Wie geht das?

von Reinhard Aßmann (Kommentare: 0)

Gestern am 16.September 2020 befuhr meine Tochter um 08.50 Uhr die Landstraße von Stromberg kommend vom dortigen Ortsausgang in Richtung Beckum. Vor ihr war ein polnischer LKW (40 Tonner wie sie später an der Ampel sah MAN) im Leerzustand.

Was folgte war eine Lehrstunde für Gesetzesverstöße! Auch den ihr folgenden weiteren Verkehrsteilnehmer blieb nichts anderes übrig als die Fassung zu bewahren. Der „Kollege „aus Polen schaffte es in seinem Tatendrang gerade noch die Teilstrecken die mit 70 Km/ h ausgeschildert waren Ordnungsgemäß zu befahren. Danach begann der sportliche Teil!!!

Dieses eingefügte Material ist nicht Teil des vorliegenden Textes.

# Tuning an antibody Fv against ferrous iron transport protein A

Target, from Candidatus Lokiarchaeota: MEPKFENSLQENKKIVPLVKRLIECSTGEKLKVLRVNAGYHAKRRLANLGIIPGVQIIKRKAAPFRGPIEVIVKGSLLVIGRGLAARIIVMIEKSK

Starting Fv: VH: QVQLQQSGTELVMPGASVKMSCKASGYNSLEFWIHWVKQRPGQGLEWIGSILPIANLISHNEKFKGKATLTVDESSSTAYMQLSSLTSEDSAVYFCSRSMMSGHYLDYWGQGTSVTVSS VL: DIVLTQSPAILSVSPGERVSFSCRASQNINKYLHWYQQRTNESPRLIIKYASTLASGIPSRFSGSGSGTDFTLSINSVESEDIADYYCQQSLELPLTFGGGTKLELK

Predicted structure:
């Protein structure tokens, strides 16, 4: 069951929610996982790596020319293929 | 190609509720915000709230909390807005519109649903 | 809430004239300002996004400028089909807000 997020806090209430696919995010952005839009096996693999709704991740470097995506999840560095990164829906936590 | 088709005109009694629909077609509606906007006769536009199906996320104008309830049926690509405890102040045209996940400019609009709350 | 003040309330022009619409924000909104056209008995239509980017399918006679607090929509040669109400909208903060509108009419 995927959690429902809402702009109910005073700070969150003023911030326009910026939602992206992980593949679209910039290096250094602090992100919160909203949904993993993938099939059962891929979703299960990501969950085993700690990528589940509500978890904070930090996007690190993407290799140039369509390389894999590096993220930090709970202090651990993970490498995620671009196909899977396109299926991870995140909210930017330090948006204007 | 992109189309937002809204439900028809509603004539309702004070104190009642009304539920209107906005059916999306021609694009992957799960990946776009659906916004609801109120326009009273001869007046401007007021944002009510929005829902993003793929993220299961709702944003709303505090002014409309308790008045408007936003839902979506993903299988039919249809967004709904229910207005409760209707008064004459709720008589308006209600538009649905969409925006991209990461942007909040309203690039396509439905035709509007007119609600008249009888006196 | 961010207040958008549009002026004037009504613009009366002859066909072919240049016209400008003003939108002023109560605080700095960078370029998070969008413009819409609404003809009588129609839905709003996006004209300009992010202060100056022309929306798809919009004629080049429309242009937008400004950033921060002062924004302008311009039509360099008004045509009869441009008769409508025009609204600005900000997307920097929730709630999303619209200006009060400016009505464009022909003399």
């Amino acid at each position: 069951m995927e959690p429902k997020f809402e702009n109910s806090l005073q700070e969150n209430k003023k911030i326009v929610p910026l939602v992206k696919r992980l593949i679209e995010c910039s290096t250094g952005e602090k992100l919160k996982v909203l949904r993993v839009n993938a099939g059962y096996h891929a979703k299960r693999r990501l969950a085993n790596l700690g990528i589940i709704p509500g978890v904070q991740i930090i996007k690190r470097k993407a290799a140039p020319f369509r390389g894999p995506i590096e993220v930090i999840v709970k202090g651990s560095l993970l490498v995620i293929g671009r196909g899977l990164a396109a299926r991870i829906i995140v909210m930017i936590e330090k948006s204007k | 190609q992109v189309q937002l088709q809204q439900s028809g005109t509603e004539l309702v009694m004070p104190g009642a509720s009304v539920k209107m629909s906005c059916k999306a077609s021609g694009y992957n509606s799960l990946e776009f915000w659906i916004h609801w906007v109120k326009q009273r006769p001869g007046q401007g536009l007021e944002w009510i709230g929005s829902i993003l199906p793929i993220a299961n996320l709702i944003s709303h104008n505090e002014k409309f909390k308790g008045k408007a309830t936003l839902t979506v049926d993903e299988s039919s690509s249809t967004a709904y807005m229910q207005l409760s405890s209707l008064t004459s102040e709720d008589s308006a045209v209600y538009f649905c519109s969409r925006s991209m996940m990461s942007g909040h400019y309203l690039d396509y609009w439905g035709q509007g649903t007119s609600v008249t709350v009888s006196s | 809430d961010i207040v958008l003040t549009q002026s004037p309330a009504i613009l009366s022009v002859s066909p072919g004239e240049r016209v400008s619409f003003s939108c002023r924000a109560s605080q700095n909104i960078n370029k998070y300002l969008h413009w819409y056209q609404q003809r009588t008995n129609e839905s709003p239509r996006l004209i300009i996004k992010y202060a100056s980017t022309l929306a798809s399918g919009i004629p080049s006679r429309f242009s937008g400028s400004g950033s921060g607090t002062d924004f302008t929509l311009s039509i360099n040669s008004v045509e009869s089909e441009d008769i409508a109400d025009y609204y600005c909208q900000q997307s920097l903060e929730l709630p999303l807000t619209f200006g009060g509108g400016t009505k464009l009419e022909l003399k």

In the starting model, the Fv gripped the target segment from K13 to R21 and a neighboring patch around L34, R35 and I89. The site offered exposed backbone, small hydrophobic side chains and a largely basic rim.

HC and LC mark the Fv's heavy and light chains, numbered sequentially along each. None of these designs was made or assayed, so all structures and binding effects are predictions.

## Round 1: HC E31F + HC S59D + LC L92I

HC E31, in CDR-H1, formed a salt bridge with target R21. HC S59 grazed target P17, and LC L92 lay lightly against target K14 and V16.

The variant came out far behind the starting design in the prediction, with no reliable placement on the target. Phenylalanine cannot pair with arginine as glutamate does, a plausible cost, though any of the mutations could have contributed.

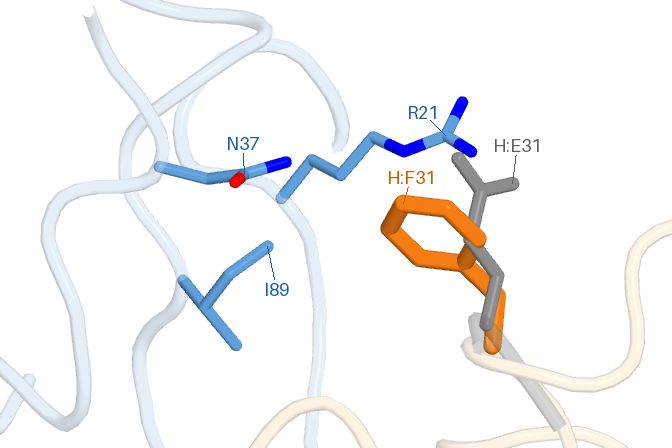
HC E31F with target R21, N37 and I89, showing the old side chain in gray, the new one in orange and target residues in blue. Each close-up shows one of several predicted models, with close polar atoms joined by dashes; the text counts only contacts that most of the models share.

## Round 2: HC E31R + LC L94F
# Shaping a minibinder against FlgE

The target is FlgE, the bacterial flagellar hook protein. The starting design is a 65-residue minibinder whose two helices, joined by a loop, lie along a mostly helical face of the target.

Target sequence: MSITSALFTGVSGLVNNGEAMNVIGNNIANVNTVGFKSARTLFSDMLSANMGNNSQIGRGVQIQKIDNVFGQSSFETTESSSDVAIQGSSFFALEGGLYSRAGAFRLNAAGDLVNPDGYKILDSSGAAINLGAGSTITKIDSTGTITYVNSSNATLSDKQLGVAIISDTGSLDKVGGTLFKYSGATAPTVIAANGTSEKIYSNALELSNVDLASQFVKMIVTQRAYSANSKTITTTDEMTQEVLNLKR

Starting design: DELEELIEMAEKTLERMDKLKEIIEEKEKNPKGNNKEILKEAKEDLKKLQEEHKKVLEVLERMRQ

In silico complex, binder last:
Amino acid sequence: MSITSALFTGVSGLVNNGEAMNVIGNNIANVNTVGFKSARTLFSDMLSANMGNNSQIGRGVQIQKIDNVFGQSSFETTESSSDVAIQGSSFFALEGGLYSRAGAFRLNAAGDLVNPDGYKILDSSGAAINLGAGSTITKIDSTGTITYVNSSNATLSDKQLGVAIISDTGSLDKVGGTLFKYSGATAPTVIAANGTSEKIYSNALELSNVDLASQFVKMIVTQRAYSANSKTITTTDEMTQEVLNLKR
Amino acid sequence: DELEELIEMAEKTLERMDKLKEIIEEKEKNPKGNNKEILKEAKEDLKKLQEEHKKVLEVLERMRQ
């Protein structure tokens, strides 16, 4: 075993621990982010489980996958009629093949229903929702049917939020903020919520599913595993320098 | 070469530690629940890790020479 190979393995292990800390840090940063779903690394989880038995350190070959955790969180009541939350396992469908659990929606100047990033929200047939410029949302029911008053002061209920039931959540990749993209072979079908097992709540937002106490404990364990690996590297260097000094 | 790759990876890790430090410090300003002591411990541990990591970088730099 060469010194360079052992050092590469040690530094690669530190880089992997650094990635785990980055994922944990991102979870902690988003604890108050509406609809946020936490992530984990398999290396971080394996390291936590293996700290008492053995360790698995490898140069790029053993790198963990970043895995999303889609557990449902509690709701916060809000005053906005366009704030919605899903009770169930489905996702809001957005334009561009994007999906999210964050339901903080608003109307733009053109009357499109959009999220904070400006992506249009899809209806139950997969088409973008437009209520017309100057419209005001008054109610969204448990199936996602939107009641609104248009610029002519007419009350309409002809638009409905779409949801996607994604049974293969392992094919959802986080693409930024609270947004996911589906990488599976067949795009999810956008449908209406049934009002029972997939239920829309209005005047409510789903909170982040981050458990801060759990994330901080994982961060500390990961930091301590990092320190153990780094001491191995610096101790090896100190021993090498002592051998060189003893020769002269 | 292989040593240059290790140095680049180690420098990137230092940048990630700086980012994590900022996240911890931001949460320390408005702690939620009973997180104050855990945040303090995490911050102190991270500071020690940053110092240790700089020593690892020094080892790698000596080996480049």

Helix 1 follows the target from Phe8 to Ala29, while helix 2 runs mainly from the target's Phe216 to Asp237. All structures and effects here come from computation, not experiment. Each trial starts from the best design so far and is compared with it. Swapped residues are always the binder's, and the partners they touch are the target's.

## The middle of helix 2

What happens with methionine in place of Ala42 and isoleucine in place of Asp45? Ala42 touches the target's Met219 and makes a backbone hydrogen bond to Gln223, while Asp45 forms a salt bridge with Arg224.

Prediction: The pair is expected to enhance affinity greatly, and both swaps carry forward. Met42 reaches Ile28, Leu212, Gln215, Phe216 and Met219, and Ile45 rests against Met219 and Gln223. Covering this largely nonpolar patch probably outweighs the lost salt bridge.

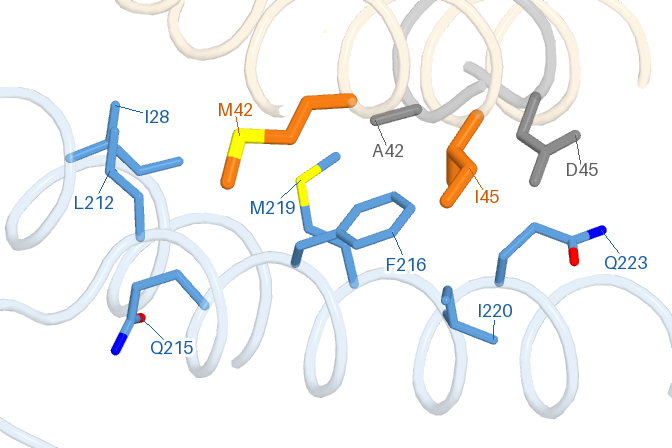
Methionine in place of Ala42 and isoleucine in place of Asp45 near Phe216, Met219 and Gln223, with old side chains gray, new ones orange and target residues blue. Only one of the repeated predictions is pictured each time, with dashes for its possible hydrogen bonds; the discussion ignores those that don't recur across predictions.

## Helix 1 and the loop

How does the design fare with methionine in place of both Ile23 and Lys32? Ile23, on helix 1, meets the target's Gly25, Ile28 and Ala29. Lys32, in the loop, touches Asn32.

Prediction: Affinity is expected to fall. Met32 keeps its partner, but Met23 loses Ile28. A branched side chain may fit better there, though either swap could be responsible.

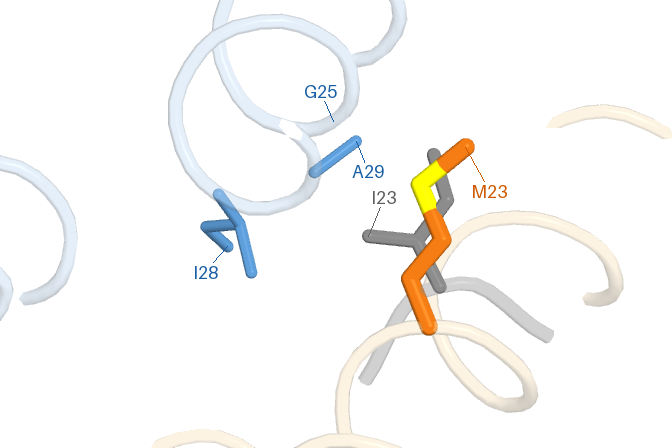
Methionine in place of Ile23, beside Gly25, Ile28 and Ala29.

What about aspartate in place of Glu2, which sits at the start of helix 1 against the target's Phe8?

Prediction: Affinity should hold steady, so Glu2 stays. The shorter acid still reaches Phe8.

Mit über 100 Km/ h zeigte, der MAN wozu er so in der Lage ist. Niemand konnte an dem Fahrzeug vorbei! An einer Ampel, die auf Rot geschaltet war, sah meine Tochter MAN – 460 Neufahrzeug!!! Steht bei uns auch auf dem Betriebshof wo auch Daimler stehen!

Wie kann es angehen das dieses Fahrzeug 100 Km/h auf einer Landstraße „vorlegte „ ? Von der Verantwortungslosigkeit einmal abgesehen?

Diese Fahrzeuge sind auf maximal 89 Km/h zu Begrenzen! Wer kontrolliert das eigentlich noch? Wie oft?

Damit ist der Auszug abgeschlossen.